**What you have to do**. From the entries below, retype only the lines from the one with "Student: Would a" through the one with "Here is the", exactly as written.

(Beginning of Provided records)

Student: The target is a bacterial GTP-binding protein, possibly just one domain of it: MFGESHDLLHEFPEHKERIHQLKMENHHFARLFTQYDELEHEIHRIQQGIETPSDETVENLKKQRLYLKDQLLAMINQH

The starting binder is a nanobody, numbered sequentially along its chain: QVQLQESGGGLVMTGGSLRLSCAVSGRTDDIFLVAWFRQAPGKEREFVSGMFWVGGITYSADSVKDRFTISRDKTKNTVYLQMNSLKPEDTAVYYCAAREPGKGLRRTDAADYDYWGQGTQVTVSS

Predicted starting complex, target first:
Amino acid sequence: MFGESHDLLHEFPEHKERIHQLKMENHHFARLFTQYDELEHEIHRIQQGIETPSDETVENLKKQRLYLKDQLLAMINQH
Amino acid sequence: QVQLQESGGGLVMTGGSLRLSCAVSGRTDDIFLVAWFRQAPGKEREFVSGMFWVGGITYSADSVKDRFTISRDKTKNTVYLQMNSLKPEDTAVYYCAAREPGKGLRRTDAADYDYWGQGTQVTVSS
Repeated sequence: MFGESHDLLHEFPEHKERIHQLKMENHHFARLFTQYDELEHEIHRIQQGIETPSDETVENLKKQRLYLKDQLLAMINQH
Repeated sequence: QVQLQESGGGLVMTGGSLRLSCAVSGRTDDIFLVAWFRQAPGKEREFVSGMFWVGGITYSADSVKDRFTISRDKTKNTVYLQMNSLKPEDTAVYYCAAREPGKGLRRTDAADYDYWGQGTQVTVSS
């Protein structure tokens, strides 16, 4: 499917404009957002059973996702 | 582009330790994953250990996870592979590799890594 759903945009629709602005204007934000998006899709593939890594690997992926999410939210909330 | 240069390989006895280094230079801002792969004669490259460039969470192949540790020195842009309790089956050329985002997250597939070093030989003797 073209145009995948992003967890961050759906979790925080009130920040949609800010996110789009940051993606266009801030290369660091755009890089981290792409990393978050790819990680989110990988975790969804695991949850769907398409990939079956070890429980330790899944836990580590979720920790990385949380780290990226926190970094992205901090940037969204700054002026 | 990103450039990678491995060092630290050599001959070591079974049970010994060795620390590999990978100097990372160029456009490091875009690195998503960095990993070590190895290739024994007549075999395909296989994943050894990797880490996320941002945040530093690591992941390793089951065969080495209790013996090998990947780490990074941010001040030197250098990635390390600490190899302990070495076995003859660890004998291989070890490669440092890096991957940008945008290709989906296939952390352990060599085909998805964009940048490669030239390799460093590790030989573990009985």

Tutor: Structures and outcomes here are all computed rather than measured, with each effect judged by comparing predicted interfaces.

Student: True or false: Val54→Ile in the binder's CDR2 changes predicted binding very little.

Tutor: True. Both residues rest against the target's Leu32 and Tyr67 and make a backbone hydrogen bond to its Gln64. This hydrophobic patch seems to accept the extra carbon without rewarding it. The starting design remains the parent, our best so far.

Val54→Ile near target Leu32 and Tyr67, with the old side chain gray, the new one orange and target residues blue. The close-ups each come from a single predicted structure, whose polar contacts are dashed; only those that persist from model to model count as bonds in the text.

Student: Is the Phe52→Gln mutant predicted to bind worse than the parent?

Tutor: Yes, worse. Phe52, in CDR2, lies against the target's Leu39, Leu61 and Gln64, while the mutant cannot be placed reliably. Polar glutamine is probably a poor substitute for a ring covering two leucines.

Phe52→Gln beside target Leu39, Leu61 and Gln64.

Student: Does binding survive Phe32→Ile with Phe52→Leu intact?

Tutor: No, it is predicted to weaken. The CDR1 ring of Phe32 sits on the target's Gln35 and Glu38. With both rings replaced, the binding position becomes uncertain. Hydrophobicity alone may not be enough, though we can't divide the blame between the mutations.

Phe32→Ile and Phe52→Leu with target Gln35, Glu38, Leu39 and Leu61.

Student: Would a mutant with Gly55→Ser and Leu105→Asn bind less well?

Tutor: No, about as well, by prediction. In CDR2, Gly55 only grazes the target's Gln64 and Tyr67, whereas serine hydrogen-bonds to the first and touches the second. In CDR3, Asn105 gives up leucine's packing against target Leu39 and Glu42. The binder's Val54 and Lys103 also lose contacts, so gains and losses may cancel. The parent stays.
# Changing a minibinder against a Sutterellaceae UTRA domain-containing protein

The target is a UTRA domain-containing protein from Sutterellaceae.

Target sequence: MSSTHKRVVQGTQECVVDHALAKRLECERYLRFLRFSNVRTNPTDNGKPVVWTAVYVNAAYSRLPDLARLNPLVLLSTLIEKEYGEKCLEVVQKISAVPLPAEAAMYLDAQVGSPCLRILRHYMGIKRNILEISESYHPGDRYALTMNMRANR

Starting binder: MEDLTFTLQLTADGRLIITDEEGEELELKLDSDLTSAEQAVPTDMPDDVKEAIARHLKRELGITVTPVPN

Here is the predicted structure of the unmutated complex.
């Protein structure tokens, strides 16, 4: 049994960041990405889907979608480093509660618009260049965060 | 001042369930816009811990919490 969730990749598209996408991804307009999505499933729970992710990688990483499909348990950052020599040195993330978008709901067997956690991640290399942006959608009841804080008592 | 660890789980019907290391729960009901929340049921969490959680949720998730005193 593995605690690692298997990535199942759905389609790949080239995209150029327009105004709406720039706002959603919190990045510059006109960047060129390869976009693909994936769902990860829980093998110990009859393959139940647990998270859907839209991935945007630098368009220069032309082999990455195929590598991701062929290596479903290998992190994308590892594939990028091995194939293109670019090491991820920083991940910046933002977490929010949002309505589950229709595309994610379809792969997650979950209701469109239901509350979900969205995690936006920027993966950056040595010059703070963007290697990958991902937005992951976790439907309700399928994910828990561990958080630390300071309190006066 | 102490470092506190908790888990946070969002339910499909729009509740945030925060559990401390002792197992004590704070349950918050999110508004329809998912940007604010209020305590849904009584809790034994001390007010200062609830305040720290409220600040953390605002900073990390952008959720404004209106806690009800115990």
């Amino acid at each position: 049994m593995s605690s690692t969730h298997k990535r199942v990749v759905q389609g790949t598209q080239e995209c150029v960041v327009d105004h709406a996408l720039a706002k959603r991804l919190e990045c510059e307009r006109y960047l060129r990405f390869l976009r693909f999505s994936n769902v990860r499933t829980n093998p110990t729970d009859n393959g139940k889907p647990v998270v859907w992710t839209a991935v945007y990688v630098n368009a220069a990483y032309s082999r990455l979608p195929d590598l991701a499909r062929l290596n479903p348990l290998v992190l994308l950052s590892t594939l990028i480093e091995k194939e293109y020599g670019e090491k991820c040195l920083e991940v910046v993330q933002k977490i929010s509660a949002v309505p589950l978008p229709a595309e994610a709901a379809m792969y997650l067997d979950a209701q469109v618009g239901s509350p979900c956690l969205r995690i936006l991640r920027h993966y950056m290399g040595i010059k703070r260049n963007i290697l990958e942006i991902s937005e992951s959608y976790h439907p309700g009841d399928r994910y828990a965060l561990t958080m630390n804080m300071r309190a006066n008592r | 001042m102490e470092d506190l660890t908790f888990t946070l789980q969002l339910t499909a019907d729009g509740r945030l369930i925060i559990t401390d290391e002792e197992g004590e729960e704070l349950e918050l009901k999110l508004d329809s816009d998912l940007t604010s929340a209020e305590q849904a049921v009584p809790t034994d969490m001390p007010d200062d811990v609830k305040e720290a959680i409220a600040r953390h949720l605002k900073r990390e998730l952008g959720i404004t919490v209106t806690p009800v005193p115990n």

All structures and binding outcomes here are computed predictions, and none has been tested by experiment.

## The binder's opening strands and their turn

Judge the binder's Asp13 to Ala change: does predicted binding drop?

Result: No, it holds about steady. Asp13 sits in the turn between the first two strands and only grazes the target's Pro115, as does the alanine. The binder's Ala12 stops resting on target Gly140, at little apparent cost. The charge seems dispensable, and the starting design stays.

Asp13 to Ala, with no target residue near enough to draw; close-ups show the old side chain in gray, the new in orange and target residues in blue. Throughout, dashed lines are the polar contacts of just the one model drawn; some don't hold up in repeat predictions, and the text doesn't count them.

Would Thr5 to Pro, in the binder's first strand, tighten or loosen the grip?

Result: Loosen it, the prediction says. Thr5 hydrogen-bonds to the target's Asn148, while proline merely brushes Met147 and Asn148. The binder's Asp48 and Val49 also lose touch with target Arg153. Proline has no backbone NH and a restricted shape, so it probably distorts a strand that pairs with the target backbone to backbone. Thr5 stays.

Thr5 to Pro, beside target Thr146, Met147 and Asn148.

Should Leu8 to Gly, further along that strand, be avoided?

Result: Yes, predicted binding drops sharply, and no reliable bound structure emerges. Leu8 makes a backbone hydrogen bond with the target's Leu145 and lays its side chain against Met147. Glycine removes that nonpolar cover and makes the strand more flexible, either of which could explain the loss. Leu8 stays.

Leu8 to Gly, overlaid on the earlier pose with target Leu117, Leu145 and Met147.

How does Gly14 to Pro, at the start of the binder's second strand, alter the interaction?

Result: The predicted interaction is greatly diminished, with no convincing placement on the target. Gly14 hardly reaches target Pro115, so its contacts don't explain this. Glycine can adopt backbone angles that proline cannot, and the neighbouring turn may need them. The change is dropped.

(End of Provided records)

**Answer to this problem**.
Student: Would a mutant with Gly55→Ser and Leu105→Asn bind less well?

Tutor: No, about as well, by prediction. In CDR2, Gly55 only grazes the target's Gln64 and Tyr67, whereas serine hydrogen-bonds to the first and touches the second. In CDR3, Asn105 gives up leucine's packing against target Leu39 and Glu42. The binder's Val54 and Lys103 also lose contacts, so gains and losses may cancel. The parent stays.
# Changing a minibinder against a Sutterellaceae UTRA domain-containing protein

The target is a UTRA domain-containing protein from Sutterellaceae.

Target sequence: MSSTHKRVVQGTQECVVDHALAKRLECERYLRFLRFSNVRTNPTDNGKPVVWTAVYVNAAYSRLPDLARLNPLVLLSTLIEKEYGEKCLEVVQKISAVPLPAEAAMYLDAQVGSPCLRILRHYMGIKRNILEISESYHPGDRYALTMNMRANR

Starting binder: MEDLTFTLQLTADGRLIITDEEGEELELKLDSDLTSAEQAVPTDMPDDVKEAIARHLKRELGITVTPVPN

Here is the predicted structure of the unmutated complex.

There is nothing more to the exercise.